5 completing spraying circulation according to the control scheme;

6. the feeding mechanism conveys the workpiece to a feeding outlet, and the cleaning process is completed.

In the description of the present application, it is to be understood that the terms "upper", "lower", "front", "rear", "left", "right", "vertical", "horizontal", "top", "bottom", "inner", "outer", and the like indicate orientations or positional relationships based on those shown in the drawings, and are only for convenience in describing the present application and simplifying the description, but do not indicate or imply that the referred device or element must have a specific orientation, be constructed in a specific orientation, and be operated, and thus, should not be construed as limiting the present application.

Those skilled in the art will appreciate that, in addition to implementing the systems, apparatus, and various modules thereof provided by the present invention in purely computer readable program code, the same procedures can be implemented entirely by logically programming method steps such that the systems, apparatus, and various modules thereof are provided in the form of logic gates, switches, application specific integrated circuits, programmable logic controllers, embedded microcontrollers and the like.
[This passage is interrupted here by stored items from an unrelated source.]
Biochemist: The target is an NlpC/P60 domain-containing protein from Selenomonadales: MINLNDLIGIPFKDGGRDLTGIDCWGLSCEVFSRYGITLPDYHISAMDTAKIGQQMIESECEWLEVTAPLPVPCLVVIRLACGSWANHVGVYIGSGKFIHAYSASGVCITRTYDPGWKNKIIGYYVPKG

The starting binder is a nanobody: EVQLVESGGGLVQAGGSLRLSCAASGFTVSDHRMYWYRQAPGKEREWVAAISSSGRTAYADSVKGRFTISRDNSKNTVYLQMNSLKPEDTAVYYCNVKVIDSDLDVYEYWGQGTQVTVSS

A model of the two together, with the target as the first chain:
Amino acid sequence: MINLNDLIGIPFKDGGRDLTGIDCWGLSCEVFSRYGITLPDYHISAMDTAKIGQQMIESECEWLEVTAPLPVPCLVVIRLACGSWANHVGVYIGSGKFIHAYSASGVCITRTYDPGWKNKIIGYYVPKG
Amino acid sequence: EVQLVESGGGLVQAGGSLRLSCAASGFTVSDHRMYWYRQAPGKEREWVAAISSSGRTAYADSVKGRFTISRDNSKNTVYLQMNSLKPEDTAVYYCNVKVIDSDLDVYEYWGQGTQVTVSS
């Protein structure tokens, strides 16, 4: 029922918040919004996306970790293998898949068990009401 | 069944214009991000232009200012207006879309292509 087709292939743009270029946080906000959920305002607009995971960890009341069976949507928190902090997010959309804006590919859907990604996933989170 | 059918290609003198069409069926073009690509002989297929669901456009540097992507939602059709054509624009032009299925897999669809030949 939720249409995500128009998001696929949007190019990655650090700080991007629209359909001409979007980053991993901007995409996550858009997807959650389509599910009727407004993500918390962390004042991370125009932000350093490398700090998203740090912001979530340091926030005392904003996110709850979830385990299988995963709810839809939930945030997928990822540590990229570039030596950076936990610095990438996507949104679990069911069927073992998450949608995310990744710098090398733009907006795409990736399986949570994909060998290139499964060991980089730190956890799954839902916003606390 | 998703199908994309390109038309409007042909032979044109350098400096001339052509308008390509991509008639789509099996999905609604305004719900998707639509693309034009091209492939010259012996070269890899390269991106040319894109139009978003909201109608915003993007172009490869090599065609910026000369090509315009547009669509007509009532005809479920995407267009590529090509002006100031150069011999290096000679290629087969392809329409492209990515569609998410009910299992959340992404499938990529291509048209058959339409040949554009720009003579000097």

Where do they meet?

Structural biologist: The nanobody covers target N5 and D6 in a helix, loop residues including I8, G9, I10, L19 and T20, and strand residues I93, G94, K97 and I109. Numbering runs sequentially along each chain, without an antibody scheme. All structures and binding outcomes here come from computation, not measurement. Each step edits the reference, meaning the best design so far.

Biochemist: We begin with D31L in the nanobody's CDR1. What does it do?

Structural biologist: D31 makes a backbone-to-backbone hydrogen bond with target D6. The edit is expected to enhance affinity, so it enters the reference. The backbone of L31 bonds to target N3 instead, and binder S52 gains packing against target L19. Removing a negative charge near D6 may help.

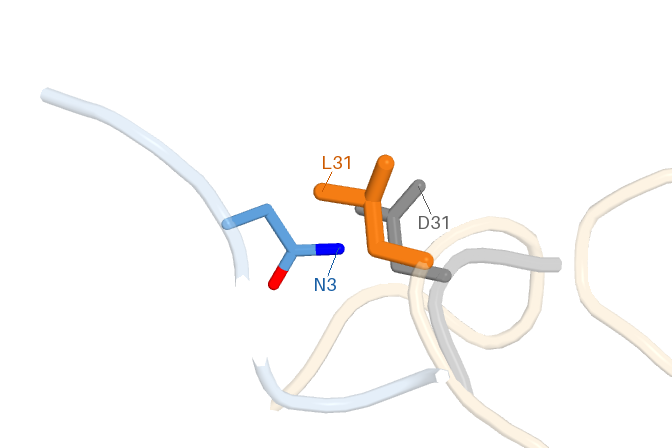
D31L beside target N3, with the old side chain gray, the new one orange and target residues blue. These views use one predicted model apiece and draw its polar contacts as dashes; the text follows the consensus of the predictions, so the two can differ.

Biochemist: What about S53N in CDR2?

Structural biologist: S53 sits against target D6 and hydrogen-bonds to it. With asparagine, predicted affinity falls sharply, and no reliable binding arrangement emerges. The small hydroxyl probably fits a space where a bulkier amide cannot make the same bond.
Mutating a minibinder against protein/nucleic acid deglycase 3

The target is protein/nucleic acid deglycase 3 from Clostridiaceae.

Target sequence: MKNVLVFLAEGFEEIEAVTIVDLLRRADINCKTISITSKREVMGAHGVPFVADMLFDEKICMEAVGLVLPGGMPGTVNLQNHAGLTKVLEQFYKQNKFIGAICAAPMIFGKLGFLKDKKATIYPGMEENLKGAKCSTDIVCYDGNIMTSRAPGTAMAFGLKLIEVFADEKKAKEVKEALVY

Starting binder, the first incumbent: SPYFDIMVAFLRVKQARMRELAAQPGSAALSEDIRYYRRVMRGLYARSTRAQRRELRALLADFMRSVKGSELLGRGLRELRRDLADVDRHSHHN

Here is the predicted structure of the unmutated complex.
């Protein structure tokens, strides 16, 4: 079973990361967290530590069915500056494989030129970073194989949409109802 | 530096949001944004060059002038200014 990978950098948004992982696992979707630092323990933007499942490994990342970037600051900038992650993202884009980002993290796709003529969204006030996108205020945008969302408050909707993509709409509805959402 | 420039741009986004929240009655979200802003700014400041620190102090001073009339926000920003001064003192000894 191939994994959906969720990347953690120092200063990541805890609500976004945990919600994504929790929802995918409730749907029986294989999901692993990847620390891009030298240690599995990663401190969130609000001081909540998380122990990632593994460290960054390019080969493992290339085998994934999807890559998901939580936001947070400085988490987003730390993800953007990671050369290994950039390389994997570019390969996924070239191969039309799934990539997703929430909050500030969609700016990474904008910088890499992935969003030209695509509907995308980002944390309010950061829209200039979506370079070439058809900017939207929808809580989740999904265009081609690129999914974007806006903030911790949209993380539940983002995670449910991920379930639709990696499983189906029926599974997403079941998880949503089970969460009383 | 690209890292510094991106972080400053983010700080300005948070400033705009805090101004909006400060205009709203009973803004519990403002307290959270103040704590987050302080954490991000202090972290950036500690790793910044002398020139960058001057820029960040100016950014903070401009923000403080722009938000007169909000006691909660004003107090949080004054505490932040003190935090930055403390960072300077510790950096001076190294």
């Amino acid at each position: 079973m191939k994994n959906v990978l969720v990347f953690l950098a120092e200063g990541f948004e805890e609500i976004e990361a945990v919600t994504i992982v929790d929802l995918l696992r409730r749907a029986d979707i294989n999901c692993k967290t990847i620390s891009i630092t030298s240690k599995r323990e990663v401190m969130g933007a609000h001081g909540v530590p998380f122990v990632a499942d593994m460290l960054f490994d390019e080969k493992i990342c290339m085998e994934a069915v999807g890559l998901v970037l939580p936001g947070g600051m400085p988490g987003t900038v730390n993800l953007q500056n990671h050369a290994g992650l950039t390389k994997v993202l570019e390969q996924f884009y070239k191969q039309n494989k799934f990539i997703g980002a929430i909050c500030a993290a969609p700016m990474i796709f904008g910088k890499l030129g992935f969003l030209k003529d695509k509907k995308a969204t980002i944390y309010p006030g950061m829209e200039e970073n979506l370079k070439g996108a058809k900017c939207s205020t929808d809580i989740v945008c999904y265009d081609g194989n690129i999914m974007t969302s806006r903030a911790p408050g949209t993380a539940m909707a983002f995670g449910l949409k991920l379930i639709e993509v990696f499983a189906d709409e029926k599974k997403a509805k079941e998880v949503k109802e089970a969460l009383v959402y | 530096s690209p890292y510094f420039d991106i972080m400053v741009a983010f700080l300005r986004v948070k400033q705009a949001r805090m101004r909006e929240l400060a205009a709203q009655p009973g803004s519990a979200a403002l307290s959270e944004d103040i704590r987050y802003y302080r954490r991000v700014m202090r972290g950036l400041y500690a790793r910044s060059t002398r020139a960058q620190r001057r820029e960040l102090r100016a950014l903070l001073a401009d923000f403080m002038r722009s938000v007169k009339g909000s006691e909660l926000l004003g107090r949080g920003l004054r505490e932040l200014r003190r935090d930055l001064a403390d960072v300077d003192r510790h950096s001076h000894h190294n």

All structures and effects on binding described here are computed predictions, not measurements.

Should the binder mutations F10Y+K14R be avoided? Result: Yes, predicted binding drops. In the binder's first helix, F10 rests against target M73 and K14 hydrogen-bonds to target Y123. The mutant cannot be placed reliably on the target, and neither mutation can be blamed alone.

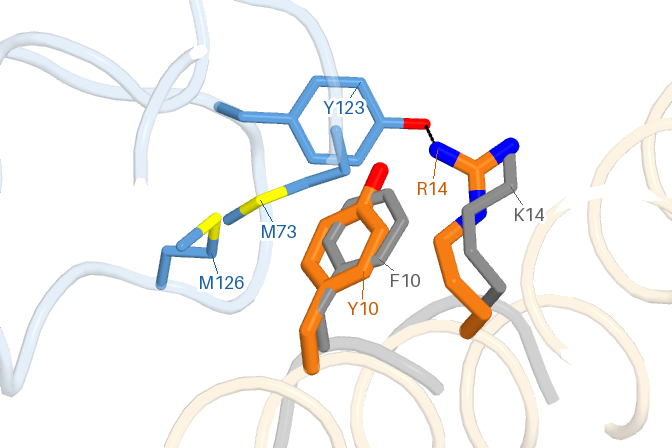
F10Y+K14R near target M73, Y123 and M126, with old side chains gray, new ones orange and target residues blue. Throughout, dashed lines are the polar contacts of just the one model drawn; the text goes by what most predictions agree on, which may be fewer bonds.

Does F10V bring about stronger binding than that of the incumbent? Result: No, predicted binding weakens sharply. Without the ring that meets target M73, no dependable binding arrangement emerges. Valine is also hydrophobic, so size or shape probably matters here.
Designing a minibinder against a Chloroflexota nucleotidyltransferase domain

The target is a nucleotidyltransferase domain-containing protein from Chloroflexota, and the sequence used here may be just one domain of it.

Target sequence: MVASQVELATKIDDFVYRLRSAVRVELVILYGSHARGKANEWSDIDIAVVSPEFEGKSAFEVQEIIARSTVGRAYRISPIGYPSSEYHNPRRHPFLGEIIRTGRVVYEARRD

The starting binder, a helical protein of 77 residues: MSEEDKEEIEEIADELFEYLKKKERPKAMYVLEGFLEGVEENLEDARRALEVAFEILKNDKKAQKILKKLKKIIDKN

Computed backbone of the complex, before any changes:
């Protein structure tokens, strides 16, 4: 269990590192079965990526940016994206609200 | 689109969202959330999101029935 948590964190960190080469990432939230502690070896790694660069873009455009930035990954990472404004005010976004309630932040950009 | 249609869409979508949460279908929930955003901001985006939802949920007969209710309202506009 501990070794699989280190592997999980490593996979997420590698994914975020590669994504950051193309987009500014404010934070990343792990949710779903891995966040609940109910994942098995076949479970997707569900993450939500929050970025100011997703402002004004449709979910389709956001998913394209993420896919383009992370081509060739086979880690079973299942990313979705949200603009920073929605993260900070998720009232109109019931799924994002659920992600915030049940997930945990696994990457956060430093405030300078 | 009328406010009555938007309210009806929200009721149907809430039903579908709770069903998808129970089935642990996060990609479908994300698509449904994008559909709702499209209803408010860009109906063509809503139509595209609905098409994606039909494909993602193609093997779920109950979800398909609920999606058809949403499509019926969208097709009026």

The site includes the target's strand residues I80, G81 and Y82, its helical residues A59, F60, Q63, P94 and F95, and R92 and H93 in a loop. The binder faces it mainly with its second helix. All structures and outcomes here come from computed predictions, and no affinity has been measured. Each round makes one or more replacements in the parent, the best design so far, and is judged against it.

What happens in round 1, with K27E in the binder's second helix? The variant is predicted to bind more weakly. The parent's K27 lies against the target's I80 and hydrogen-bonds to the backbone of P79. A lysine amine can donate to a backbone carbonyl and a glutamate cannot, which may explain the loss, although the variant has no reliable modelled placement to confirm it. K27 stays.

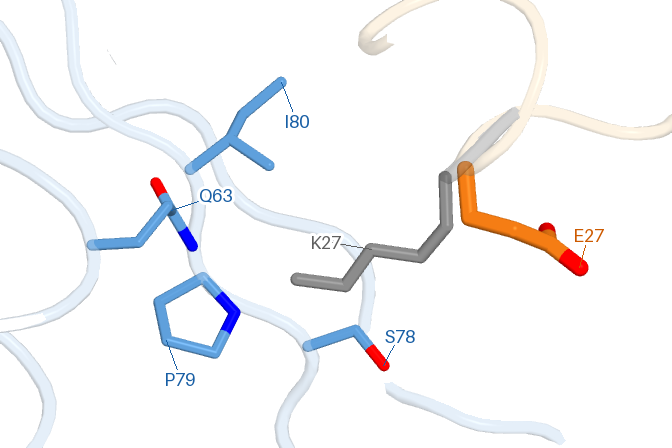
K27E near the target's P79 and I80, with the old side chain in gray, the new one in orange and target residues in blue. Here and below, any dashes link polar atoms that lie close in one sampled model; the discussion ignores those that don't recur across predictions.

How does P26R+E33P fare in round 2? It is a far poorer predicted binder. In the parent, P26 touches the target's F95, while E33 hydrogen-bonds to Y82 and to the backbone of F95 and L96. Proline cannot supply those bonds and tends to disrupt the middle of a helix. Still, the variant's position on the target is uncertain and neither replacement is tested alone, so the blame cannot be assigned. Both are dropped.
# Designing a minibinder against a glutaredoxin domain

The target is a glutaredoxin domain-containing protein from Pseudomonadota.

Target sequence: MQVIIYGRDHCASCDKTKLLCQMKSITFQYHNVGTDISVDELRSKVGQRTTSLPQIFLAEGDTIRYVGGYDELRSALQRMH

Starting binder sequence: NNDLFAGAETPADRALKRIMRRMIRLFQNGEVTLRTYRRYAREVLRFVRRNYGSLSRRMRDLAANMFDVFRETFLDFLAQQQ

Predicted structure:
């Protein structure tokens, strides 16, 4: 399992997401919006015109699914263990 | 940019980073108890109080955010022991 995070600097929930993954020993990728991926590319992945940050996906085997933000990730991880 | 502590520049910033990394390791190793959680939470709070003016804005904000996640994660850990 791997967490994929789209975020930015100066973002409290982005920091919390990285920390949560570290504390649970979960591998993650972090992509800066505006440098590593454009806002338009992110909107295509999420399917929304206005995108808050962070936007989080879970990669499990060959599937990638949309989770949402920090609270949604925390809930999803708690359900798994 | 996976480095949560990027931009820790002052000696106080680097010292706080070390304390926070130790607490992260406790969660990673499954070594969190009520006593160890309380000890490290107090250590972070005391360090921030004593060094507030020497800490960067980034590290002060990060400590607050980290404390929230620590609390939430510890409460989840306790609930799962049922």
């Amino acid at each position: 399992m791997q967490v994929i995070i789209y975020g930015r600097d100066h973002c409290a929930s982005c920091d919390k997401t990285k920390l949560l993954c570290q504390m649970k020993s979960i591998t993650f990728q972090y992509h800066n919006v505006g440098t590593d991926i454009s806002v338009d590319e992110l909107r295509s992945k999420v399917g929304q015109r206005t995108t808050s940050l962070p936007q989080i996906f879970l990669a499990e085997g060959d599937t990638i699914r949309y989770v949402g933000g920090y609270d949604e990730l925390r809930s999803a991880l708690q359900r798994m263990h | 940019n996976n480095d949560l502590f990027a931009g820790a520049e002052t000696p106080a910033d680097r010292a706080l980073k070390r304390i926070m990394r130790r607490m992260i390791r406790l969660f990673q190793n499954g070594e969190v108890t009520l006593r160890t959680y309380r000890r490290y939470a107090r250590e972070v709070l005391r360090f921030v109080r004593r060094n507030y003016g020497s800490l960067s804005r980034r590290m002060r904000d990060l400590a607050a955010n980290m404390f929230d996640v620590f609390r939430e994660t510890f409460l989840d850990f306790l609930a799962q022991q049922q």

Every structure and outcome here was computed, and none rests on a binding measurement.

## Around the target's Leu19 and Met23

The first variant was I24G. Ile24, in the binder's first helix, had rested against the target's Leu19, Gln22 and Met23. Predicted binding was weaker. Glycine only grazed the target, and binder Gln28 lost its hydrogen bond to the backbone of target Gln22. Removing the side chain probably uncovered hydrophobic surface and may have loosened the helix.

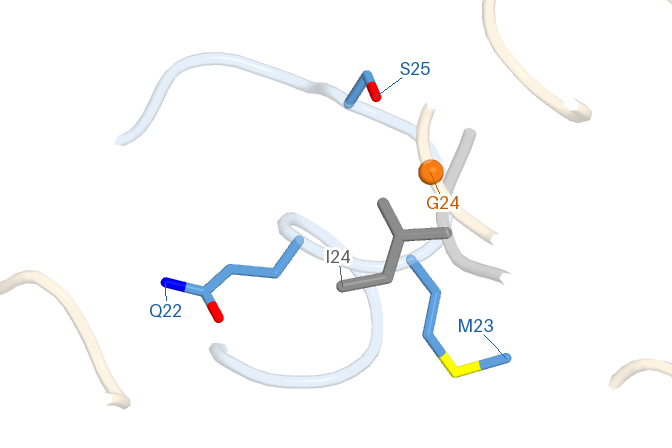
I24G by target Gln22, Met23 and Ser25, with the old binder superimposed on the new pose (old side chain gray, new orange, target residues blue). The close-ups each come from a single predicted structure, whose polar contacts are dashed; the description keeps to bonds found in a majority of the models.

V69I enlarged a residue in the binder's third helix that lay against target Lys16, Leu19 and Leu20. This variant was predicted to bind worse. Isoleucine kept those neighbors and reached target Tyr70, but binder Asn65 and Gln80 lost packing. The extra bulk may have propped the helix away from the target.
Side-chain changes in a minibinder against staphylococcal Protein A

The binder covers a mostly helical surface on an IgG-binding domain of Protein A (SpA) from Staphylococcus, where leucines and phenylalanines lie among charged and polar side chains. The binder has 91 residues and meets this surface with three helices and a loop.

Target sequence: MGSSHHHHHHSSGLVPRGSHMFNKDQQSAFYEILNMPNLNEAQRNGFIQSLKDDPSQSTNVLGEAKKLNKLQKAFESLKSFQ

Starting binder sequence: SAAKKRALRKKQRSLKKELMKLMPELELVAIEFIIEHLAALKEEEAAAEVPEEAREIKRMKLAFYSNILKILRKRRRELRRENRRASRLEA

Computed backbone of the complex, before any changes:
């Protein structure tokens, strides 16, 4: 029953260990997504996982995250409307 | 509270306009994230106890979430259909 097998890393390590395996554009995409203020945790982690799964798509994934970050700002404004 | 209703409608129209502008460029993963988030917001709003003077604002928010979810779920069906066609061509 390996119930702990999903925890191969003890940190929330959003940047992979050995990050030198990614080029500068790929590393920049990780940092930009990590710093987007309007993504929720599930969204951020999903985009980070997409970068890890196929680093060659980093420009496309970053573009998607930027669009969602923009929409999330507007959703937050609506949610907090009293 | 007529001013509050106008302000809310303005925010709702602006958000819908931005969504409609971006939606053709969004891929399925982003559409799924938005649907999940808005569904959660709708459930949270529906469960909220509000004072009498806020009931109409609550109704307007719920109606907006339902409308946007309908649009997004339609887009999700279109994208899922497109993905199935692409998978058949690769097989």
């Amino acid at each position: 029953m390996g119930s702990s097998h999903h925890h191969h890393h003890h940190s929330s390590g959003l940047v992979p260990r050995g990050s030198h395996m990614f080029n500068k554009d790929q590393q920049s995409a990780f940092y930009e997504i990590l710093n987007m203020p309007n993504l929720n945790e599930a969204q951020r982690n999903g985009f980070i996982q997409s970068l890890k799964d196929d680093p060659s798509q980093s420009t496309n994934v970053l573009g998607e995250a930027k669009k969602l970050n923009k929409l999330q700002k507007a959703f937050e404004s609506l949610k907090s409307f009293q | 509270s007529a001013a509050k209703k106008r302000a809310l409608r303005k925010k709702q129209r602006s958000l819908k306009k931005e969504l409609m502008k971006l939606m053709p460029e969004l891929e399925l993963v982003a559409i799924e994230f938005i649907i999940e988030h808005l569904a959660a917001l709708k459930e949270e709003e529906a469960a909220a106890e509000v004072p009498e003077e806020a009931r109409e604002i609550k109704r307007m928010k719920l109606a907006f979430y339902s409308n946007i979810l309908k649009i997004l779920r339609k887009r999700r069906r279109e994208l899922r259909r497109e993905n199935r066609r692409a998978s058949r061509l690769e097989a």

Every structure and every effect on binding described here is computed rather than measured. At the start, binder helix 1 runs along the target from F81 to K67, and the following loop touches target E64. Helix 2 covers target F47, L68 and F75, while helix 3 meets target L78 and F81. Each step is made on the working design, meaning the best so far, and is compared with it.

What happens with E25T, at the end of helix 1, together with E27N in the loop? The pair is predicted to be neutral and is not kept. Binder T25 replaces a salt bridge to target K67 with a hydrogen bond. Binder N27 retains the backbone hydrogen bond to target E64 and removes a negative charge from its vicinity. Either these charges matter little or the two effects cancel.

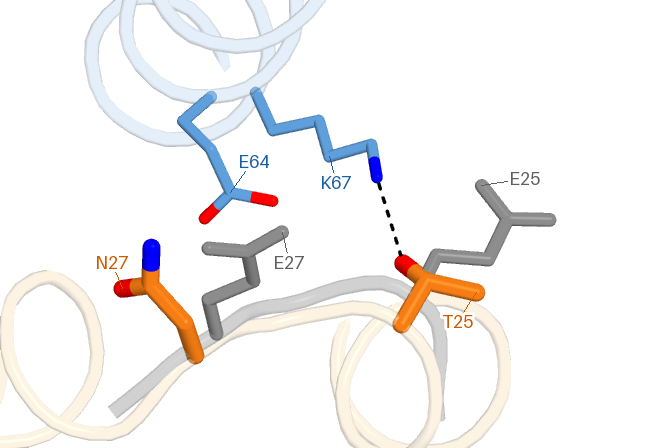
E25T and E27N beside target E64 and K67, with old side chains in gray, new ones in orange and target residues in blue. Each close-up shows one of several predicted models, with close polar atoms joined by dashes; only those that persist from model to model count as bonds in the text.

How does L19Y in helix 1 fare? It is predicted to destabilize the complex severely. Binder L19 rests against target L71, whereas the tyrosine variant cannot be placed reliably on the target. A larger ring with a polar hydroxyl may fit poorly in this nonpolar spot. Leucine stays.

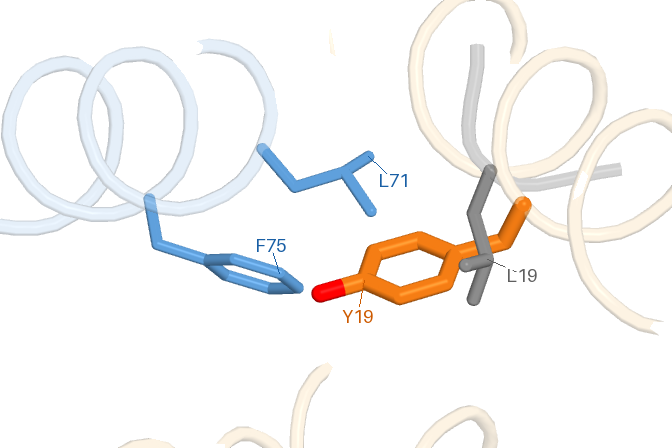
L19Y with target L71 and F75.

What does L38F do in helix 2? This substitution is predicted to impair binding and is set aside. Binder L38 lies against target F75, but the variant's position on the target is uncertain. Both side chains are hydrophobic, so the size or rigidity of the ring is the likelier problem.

Therefore, the system, the device and the modules thereof provided by the present invention can be considered as a hardware component, and the modules included in the system, the device and the modules thereof for implementing various programs can also be considered as structures in the hardware component; modules for performing various functions may also be considered to be both software programs for performing the methods and structures within hardware components.

The foregoing description of specific embodiments of the present invention has been presented. It is to be understood that the present invention is not limited to the specific embodiments described above, and that various changes or modifications may be made by one skilled in the art within the scope of the appended claims without departing from the spirit of the invention. The embodiments and features of the embodiments of the present application may be combined with each other arbitrarily without conflict.